About Facial Nerve Paralysis

UW Health's Facial Nerve Clinic at UW Hospital and Clinics in Madison, Wisconsin, provides a multidisciplinary approach to diagnosing and treating facial paralysis in children and adults. Our clinic includes a multidisciplinary team involving otologists, otolaryngologists (ear, nose and throat surgeons), facial plastic surgeons, oculoplastics and facial nerve therapy experts, working side-by-side to offer an individualized treatment plan to suit your specific needs.


Types of Facial Nerve Disorders


Facial nerve disorders are characterized by drooping of one side of the face and can be classified into one of two types:

  • Paresis: Patients with incomplete loss of facial movement, who have some ability to move the muscles in the face
  • Paralysis: Patients with complete paralysis have absolutely no ability to move the muscles in the face

About Facial Nerve Disorders


The facial nerve is responsible for many functions in the head and neck including movement of facial muscles, stimulating secretions of tears and saliva and transmission of sensory information. The following symptoms are symptoms associated with facial nerve disorders:

  • Paresis (weakness) or paralysis on one side of the face, such as difficulty with facial expression like smiling or difficulty closing the eye
  • Decrease in saliva production or a change in tear production
  • Change in sense of taste on one side of the mouth
  • Sensitivity to loud sounds
  • Pain around the ear on the affected side

Additionally, patients with facial palsies may experience depression or low self-esteem related to this change in appearance.

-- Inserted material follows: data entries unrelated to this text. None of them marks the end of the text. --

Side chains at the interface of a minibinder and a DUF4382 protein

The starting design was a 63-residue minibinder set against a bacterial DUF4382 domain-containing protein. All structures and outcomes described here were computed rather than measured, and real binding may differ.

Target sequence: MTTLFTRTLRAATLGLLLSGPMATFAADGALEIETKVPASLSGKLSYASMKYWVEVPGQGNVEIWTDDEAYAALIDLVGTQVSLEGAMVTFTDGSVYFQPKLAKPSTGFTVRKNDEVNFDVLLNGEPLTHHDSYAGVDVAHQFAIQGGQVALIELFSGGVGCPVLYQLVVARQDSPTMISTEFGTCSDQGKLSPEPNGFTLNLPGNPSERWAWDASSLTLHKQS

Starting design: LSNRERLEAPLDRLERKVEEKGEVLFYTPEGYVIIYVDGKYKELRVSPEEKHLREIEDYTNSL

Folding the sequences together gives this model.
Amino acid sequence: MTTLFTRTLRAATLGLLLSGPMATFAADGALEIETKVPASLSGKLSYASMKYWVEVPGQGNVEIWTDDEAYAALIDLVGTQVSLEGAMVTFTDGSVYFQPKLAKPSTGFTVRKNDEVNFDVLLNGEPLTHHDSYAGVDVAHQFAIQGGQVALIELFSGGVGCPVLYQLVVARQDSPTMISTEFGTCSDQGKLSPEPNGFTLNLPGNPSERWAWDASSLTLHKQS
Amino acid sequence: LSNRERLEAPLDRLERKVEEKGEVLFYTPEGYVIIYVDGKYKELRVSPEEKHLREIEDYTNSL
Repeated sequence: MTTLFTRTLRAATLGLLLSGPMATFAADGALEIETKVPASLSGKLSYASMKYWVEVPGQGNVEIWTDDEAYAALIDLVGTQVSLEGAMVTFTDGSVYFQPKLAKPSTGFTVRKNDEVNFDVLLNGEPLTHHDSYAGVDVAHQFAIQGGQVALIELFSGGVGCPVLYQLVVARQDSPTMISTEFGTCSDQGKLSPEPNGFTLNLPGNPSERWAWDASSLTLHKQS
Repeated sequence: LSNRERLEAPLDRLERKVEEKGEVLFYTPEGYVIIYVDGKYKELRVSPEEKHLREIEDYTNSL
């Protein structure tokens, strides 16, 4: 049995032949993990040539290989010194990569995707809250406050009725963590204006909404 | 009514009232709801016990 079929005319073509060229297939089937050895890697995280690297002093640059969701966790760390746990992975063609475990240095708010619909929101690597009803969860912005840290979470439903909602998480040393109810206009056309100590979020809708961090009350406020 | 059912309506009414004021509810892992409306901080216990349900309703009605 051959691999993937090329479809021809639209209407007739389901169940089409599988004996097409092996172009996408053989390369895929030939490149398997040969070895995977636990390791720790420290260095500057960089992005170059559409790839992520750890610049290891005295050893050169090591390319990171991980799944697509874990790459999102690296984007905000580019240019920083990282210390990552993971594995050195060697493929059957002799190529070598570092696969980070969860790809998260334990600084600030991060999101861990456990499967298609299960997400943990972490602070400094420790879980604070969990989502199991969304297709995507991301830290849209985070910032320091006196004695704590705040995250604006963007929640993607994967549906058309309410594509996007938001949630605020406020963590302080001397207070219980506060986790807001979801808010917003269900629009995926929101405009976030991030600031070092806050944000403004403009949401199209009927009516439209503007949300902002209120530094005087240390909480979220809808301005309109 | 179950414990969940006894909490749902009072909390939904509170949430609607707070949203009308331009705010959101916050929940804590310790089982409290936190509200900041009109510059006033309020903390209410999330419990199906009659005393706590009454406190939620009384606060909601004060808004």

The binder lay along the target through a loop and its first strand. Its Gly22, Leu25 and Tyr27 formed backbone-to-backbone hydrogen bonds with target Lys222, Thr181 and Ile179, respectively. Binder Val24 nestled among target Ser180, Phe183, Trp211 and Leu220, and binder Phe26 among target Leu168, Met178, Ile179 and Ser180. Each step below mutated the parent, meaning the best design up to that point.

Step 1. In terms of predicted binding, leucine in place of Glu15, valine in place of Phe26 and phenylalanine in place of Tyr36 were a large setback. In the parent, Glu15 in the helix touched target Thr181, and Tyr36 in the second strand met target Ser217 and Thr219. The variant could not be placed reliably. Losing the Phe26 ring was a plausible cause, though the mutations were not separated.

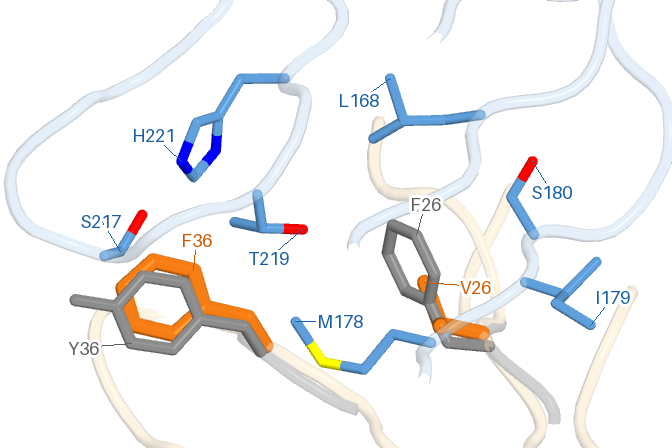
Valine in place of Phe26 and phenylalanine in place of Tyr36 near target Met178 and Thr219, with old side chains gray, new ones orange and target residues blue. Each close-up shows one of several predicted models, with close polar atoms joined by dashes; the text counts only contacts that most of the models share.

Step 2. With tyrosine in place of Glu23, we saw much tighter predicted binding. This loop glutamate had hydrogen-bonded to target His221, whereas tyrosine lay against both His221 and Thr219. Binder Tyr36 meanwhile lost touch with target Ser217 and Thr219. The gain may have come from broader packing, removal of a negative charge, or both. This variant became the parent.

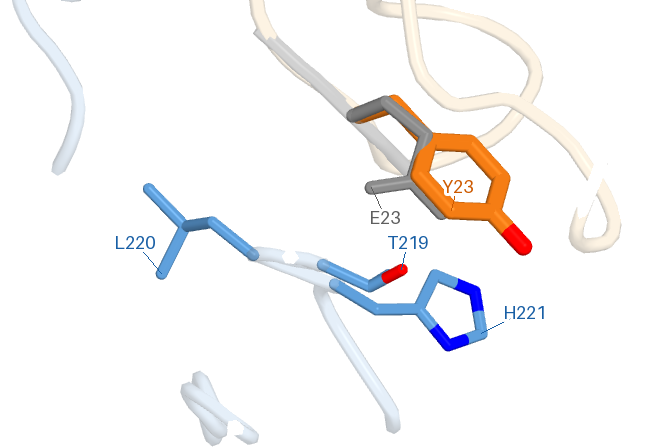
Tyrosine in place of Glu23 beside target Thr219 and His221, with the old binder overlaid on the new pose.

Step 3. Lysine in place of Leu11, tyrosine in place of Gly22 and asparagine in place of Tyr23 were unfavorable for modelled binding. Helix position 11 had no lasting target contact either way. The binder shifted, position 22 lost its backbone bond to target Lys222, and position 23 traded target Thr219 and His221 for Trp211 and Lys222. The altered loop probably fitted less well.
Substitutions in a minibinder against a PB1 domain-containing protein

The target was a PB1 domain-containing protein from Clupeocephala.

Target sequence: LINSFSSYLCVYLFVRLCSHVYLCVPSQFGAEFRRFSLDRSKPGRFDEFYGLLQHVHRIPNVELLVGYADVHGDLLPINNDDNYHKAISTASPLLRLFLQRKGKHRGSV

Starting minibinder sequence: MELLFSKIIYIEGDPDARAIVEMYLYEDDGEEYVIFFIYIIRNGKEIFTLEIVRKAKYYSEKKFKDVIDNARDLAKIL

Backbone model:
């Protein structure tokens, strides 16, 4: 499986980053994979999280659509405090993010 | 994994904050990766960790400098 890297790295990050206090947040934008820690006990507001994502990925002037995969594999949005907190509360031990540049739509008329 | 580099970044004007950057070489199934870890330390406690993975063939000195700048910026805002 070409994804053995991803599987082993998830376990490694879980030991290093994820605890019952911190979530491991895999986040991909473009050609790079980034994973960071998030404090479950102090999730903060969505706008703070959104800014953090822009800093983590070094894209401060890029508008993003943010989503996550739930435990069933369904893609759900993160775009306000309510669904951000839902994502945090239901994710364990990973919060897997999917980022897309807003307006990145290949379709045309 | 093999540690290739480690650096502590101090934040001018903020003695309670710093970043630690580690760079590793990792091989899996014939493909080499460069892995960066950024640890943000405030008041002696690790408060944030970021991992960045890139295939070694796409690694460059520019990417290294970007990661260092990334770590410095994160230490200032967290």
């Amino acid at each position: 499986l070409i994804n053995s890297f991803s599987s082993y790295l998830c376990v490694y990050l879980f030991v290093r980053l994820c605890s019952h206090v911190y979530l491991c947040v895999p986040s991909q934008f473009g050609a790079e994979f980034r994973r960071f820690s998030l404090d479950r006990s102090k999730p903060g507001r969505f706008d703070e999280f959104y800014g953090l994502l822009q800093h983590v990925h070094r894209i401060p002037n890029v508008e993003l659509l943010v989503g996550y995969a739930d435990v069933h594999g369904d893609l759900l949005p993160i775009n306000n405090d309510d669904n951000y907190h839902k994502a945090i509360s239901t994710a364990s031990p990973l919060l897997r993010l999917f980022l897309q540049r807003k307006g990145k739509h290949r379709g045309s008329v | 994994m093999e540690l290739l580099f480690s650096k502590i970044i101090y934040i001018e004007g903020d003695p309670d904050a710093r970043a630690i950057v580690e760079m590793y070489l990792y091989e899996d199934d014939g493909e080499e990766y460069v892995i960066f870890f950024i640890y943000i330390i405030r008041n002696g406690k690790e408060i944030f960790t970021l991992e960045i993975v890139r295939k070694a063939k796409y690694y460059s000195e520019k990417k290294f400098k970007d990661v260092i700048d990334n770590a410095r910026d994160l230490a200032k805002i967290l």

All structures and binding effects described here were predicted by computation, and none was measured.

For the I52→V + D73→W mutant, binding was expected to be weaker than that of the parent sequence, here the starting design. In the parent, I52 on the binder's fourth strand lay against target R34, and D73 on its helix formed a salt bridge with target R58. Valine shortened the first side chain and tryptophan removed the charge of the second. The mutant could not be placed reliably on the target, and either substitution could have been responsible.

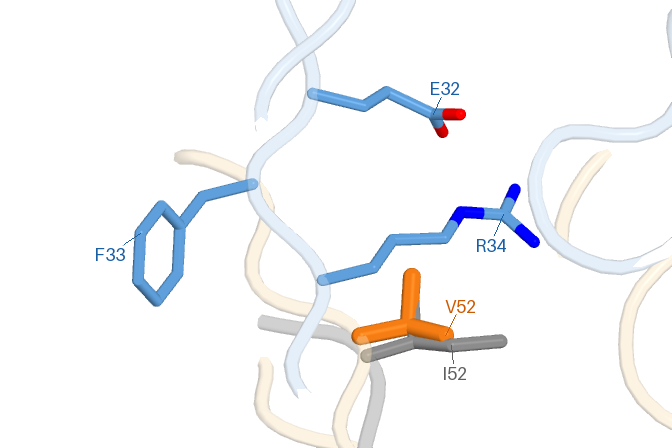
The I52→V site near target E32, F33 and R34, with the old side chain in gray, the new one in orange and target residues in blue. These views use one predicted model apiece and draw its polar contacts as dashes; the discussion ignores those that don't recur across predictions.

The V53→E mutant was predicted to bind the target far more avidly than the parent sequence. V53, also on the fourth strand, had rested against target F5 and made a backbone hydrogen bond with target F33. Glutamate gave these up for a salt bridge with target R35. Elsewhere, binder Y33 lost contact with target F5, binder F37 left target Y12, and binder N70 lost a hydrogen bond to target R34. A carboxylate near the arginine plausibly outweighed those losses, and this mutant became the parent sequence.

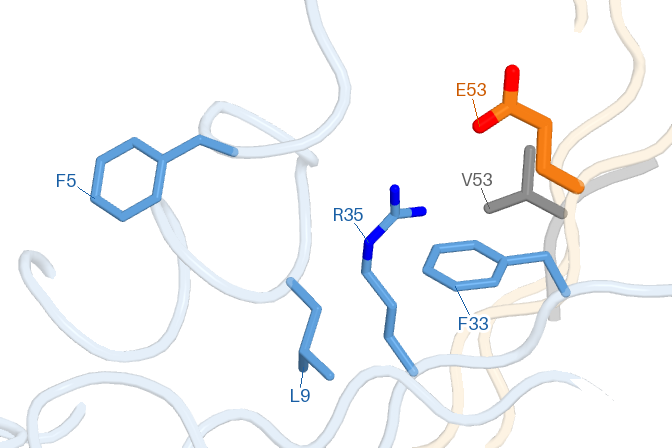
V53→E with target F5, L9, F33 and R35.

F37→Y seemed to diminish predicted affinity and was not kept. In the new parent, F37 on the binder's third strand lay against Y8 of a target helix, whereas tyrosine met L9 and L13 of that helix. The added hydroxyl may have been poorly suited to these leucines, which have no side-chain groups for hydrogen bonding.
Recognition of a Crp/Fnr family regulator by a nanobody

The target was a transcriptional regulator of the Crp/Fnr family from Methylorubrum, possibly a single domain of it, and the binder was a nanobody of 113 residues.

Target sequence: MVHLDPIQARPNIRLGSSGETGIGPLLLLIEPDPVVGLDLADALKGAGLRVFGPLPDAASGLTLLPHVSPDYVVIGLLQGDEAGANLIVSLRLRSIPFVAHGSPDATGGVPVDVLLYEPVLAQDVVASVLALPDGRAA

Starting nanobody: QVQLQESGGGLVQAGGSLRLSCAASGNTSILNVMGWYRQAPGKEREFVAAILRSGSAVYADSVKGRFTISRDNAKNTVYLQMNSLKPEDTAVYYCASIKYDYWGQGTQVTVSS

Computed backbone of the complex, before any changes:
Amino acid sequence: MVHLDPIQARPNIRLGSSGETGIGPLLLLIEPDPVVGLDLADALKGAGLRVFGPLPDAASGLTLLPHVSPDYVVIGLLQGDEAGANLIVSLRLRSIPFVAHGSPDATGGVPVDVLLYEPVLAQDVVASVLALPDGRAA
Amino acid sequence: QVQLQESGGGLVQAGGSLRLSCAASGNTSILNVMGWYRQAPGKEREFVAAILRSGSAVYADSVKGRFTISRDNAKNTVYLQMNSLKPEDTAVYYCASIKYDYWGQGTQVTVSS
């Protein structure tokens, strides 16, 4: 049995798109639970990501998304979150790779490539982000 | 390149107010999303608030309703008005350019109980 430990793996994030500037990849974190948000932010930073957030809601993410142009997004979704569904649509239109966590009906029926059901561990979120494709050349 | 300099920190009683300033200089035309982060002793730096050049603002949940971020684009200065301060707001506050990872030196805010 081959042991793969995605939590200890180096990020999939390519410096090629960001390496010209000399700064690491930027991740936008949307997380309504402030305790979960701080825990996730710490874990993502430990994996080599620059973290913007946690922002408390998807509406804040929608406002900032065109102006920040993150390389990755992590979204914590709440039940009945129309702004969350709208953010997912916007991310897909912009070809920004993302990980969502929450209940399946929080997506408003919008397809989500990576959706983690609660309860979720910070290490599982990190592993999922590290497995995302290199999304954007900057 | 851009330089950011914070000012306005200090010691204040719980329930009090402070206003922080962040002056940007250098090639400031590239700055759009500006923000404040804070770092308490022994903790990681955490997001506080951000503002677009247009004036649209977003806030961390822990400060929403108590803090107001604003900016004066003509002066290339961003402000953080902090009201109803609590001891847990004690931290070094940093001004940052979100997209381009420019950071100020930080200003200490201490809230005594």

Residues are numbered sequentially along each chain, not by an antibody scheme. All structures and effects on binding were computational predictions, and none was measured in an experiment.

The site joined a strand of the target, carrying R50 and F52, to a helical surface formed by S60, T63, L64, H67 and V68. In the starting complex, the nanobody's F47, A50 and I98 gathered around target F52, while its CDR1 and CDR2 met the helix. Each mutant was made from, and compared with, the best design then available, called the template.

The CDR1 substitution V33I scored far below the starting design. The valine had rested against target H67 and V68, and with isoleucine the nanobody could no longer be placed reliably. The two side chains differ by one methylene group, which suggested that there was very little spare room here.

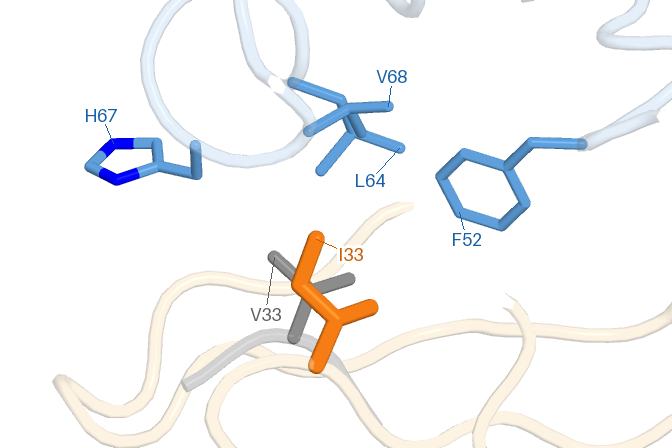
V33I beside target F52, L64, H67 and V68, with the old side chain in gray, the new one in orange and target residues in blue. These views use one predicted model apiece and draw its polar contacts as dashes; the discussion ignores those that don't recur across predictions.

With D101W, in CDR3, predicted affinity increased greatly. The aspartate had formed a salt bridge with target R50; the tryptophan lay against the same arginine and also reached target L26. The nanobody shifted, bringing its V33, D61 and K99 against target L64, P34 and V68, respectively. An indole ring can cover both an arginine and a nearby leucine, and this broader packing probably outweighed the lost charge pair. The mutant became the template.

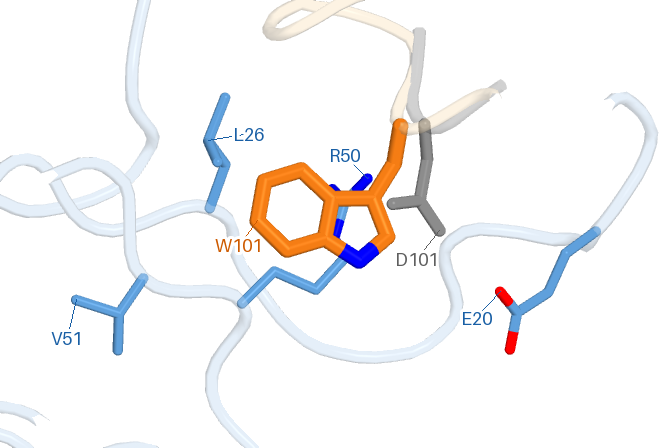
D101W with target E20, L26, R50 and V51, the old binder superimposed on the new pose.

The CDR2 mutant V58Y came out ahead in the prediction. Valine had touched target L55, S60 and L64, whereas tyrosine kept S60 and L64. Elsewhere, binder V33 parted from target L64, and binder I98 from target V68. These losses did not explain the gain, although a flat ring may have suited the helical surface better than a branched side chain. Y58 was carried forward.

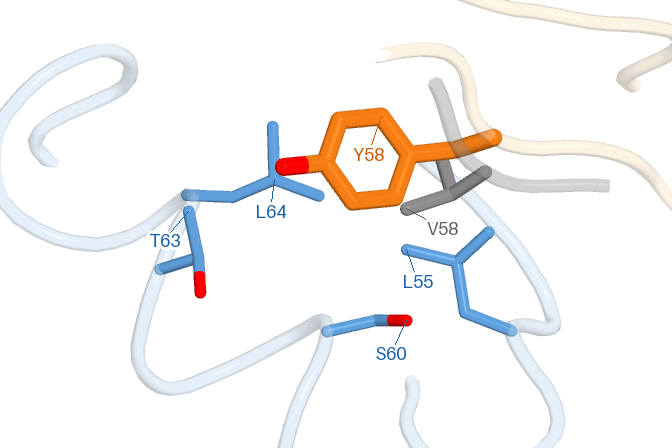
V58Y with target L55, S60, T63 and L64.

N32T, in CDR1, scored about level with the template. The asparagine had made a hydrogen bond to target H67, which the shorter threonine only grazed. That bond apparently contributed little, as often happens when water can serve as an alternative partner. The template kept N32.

When Should I See a Specialist?


If you are experiencing facial nerve weakness and have not been evaluated, you should immediately contact your primary care provider. If you cannot be seen by your provider, go to the nearest emergency room so that the emergency doctor can rule out other serious causes and discuss medications with you.



  1. Your doctor may refer you to a specialist if they suspect an underlying cause of facial paralysis.
  2. After your initial evaluation, a specialist should evaluate you if any new neurologic symptoms occur, or if your facial weakness worsens. You should contact your primary care provider if this occurs.
  3. Eye care is extremely important, and you should sure to discuss this with your doctor, who may recommend an evaluation by an eye specialist.
  4. If facial weakness persists three months after your initial symptoms, the team at the Facial Nerve Clinic should evaluate you.

Examples of Facial Paralysis


Flaccid Facial Paralysis

UW Health Facial Nerve Paralysis: Flaccid facial paralysis

Facial paralysis causes weakness to many muscles of the face. In flaccid paralysis, all muscle tone is lost and no movement exists, resulting in eyebrow and lower eyelid droop, inability to close eye, midface sagging, nasal twisting and obstruction, lower face droop with sagging at the corner of the mouth, difficulty eating, and inability to smile.


Synkesis After Facial Paralysis

UW Health Facial Paralysis: Synkinesis

Although many patients with flaccid facial paralysis will see improvement, sometimes the facial muscles can "over-correct" causing the face to become tight, stiff or "heavy". The eye may appear small. The crease between the side of the nose and corner of mouth (nasolabial fold) may seem deeper than the unaffected side.  In some cases, the facial nerve can heal improperly causing muscles to contract out of sequence at the same time. For example, the eye may close during a smile or pucker, or the cheek may pull up when the eye closes. This improper movement, called synkinesis, can result in uncoordinated or distorted facial expression.